07/10/2025
🌟 10 Things I Won’t Teach or Tolerate — Rule #5 🌟
Whips Aren’t Weapons
Whips are an extension of the rider’s arm — not a cudgel for punishment. I will never teach or tolerate people whacking their horse because it “did something wrong.” That’s not training. That’s confusion, escalation, and poor welfare.
Here’s the reality: a whip is a precision tool. It lets you safely touch a part of the horse’s body you can’t reach with your hand, encourage a bit more lift in a leg, refine a step, or shift weight sideways. It’s an instructional aid — not an instrument of revenge.
Using the whip as punishment makes no sense, and often makes things worse.

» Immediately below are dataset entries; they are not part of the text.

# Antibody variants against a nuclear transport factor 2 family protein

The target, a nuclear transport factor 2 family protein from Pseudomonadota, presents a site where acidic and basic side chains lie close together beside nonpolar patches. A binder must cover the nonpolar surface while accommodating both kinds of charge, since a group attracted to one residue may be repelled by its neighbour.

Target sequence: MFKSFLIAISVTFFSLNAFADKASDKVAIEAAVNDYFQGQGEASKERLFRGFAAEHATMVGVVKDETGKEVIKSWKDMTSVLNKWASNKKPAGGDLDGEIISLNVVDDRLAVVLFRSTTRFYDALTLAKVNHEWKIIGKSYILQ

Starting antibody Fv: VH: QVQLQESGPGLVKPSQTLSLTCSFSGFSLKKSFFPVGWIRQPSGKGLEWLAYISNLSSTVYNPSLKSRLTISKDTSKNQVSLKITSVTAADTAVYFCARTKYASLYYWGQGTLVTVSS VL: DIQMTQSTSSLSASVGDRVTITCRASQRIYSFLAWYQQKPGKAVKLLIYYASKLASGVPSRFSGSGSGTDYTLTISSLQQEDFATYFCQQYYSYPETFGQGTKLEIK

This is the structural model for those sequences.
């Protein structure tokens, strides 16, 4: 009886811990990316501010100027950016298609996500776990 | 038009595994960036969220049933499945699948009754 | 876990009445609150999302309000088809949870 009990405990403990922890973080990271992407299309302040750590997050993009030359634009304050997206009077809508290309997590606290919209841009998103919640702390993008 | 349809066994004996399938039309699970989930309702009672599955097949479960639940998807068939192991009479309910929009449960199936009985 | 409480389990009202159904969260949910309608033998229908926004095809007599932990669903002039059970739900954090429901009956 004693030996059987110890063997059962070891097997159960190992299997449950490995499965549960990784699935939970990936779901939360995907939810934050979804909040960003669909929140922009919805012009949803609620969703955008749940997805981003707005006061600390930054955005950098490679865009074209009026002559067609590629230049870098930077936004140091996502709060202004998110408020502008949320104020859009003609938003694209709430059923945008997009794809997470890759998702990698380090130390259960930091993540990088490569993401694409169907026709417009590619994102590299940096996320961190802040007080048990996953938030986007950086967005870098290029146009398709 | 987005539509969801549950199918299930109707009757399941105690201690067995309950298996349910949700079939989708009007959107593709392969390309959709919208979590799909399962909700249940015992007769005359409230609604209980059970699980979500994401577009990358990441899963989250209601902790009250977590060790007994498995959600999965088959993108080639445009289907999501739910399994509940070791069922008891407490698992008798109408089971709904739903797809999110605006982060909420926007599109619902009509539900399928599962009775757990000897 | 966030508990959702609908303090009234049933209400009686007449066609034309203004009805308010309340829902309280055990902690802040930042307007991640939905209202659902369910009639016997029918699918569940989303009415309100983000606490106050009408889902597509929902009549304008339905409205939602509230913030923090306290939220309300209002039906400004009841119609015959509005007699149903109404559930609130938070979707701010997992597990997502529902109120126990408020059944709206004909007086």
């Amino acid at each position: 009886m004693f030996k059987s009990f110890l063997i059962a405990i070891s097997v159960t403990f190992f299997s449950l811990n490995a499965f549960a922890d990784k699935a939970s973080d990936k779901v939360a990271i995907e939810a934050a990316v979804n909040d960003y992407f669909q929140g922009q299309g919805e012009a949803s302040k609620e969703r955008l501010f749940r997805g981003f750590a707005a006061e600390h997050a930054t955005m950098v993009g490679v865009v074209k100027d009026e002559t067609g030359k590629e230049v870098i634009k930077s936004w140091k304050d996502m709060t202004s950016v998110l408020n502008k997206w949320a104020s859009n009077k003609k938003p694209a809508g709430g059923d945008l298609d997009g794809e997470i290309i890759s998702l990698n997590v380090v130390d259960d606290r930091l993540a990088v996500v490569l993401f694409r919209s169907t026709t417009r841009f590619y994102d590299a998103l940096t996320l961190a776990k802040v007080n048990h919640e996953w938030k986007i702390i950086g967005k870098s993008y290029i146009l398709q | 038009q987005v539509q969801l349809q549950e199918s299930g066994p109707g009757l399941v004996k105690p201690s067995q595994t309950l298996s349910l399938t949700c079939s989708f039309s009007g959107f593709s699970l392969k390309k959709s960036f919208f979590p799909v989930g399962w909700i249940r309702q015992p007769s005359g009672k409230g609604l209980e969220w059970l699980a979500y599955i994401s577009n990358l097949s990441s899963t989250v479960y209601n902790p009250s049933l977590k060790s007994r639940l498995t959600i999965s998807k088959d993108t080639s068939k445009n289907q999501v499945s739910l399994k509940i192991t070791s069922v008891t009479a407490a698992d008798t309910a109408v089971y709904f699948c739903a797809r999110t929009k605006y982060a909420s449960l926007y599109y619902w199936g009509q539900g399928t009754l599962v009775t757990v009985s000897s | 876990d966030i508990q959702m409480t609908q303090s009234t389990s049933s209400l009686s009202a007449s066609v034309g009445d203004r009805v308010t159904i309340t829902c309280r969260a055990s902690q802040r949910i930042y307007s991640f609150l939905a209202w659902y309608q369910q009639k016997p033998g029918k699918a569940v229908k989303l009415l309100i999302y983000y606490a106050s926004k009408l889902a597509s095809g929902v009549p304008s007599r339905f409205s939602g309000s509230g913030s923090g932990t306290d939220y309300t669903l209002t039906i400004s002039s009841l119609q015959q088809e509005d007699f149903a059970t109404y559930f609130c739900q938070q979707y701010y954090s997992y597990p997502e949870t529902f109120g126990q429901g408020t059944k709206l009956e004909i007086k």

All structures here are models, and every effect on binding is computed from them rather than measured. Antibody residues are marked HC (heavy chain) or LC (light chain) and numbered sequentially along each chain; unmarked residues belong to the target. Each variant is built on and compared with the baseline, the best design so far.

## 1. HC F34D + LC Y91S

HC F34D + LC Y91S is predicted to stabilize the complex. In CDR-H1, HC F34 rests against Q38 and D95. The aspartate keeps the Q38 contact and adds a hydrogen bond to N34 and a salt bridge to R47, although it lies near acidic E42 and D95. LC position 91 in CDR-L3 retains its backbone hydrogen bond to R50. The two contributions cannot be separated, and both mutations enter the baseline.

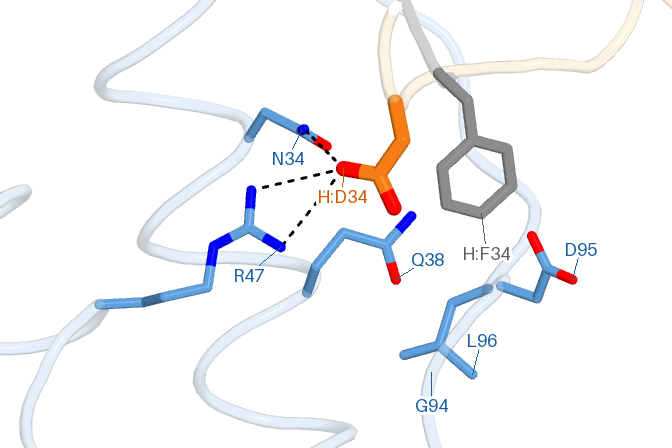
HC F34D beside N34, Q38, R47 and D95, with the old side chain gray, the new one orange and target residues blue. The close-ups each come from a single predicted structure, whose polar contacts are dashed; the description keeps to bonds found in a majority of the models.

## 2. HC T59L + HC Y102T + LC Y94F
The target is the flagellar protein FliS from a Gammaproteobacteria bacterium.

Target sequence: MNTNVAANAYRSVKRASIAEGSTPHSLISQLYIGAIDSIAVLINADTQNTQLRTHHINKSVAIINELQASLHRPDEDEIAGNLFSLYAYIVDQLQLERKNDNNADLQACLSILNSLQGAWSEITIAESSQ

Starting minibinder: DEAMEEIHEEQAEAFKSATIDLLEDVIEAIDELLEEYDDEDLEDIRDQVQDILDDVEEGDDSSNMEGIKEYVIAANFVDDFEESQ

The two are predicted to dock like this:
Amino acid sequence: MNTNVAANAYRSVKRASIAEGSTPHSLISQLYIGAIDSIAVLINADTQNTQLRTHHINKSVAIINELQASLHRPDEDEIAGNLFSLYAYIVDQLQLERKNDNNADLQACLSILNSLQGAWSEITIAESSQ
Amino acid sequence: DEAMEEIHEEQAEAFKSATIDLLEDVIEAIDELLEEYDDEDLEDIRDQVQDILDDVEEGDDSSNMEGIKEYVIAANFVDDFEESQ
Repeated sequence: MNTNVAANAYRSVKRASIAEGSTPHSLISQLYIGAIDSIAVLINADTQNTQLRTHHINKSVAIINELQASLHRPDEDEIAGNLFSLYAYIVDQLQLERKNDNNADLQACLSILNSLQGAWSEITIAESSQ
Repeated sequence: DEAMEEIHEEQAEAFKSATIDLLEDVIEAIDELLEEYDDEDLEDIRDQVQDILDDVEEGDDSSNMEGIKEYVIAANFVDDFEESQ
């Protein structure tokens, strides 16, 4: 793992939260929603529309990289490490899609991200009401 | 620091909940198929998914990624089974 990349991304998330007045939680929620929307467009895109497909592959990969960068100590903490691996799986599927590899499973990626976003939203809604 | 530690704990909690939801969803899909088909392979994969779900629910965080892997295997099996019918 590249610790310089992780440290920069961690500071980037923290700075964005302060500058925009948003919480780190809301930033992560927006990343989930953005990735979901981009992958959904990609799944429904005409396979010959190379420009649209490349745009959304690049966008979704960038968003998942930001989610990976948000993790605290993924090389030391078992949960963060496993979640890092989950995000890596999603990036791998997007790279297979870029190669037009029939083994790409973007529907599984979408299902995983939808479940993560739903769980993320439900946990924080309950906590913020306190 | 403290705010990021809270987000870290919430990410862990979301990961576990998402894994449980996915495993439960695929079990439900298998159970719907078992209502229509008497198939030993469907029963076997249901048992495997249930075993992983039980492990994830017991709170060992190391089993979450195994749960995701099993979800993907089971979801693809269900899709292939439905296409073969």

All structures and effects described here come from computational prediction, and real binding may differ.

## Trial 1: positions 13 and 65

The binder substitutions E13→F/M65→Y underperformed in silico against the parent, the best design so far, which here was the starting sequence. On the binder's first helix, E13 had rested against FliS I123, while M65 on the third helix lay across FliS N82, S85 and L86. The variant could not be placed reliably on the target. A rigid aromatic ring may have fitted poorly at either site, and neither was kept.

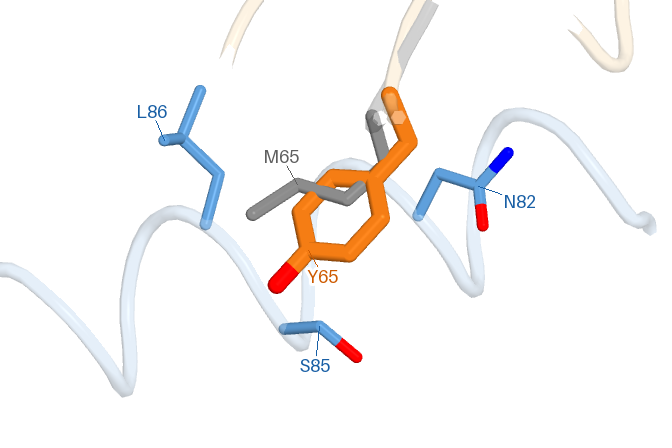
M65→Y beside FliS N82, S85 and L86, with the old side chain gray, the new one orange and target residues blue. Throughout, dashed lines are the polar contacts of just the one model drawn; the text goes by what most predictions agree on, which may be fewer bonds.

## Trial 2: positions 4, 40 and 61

If a horse is tense, scared, or already doing something you don’t want, hitting it will raise its arousal, erode trust, and teach the horse that the world (and you) are unpredictable. You’ll get speed, shut-down, or panic — not learning.
And the “that’ll teach it” whack after the fact? Practically useless. If anything, you may be reinforcing the unwanted response because you’re cuing a reaction that’s already in the horse’s repertoire (for example, a kick). Training to evoke a kick is different to punishing a kick — punishment here is nonsensical and cruel.
So: use the whip to clarify, shape, and guide. Never to punish. If you feel the whip is needed because something “went wrong,” stop, analyse why, and retrain the response calmly and systematically. That’s actual horsemanship.